Patricia Waller, 1962 yılında Chile, Santiago'da doğdu ve küçük yaşta Almanya'ya taşındı. Almanya'nın önemli sanat okullarında okuduktan sonra Belçika, ABD, Fransa'da öğrenimine devam etti ve çeşitli ödüller aldı. Öğretim üyesi olarak çalışmalarına devam eden ve birçok sergisiyle ülkenin en sevilen sanatçılarından biri olan Waller'ın "Broken Heroes/Bozuk Kahramanlar" adını verdiği sergisi halen Berlin'de sergileniyor. Bu ilginç sergi ile dikkatimizi çeken Waller'a birkaç soru yönelttik.
*Eserlerinize baktığımızda ironiyi görebiliyoruz: Susam Sokağı'nın Edi'sinin sakalları uzamış, elinde bir şişe şarapla derbeder olmuş… Winnie intihara meyilli, Kitty desen harakiri yapmanın peşinde. Bunlar çocukluğumuzun neşeli, renkli karakterleri ve onların bu hallerini görmek insanı sarsıyor. Bu ilginç fikir nereden geldi?
Yaptığım işler ilk başta komik ve de ilgi çekici.
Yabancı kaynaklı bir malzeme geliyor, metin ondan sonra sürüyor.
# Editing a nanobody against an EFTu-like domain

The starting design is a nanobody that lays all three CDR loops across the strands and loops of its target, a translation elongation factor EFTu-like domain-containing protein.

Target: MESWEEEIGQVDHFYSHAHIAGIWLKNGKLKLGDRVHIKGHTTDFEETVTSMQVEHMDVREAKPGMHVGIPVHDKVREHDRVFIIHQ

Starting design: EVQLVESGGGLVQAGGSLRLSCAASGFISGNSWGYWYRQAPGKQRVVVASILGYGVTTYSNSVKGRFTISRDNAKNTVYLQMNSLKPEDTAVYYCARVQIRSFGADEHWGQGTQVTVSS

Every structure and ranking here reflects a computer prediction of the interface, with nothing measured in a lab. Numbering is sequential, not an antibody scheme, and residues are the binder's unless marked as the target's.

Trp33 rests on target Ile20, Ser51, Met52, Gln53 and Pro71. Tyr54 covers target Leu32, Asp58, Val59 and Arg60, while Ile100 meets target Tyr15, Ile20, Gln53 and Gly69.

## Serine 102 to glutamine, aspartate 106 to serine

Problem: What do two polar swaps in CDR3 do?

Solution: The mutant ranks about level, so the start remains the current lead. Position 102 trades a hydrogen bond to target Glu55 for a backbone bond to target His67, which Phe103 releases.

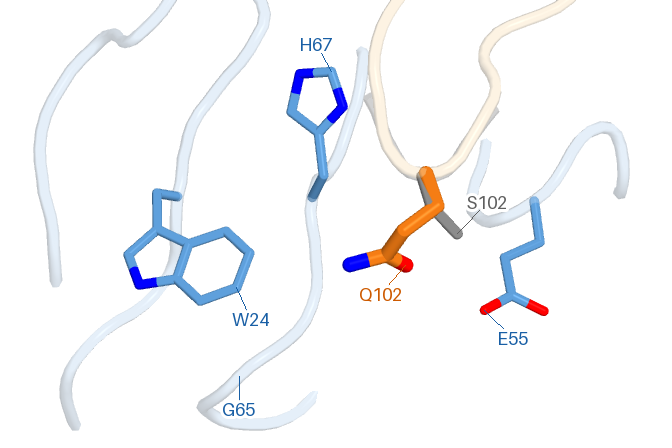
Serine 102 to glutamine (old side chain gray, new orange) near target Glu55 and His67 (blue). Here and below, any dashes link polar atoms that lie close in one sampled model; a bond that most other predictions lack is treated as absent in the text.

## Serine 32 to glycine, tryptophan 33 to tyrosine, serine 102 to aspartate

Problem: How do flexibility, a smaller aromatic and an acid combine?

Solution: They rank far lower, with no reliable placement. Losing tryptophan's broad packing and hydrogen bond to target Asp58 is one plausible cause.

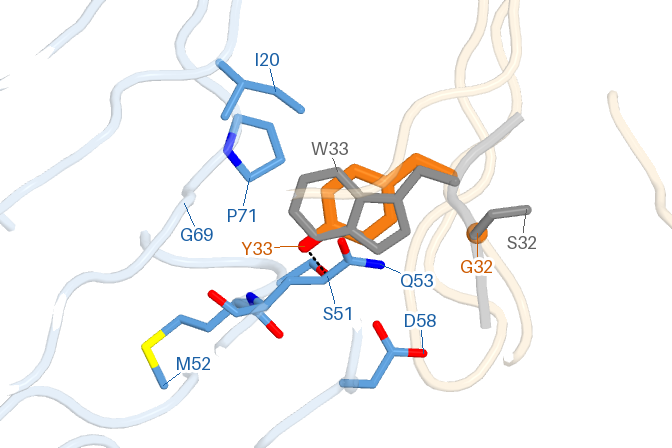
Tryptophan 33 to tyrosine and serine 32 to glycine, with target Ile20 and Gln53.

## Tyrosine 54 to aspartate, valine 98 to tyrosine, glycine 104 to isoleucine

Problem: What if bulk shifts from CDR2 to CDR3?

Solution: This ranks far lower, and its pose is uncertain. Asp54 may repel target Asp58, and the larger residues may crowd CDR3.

Çünkü kahramanları, daha önce hiç görülmedikleri bir şekilde gösteriyoruz. Çalışmalarımda; orjinalde, kahramanları perdeye yansıttığımız tek boyutlu karakterler olarak görüyoruz. Başarısızlık ihtimali, onların icadının bir parçası değil. Herkes tarafından sevilen, sevimli karakterleri kullandım. Broken Heroes karakterleri popüler kültürde iyi bilinen ikonlar.
*Sizin en sevdiğiniz süper kahramanınız kimdi?
Favori karakterim Pippi Langstrumpf. Türkiye'de herkes tarafından biliniyor mu bilmiyorum ama ben ona tapıyorum. Onun acı çekmesi için hiçbir nedeni yok aslında. Bu yüzden onunla nasıl çalışacağımı bilmiyordum. Bir de Edi'yi çok seviyorum.
*Sünger Bob, Minnie Mouse, Hello Kitty gibi diğer karakterleri neye göre seçtiniz?
Çalışmalarımda karakterleri seçerken, onların kült birer yıldız olmalarına dikkat ettim. Ben işimin, yıldızın, ünlünün ya da idolün; geleneksel kahramanın yerini kalıcı bir şekilde tuttuğu toplumumuzda, yıldızın kültlüğünü önemli bir şekilde yansıttığı görüşündeyim. Onlar, bizim arzularımızı yansıtan rol modeller. Kahramanlar görünmezdir; onlar yaratılır. Mesela Hello Kitty'i seçmemin nedeni, onun acımasızca pençelerinden tutularak ticarileştirilmesi. Onun resmi her şeyin üstüne aynı şekilde basılıyor.
*Eserleriniz için hangi malzemeleri kullanıyorsunuz?
Neredeyse tüm işlerim tığ ile işlendi. Örgü ve nakış da kullandık ama en çok tığ işini tercih ettik. Ama itiraf etmeliyim; çorap öremiyorum. Ama gördüğünüz gibi işi oldukça ilerlettim.
*İşlerinizin hazırlık aşaması ne kadar sürüyor?
İşlerim el emeği olduğu için, bir aylık bir zaman diliminde, işin küçük bir parçasını bitirebildim. Bazı kahramanları yaratmak oldukça zordu. Mesela Sünger Bob'u yaratabilmem için oldukça çaba harcamam gerekti.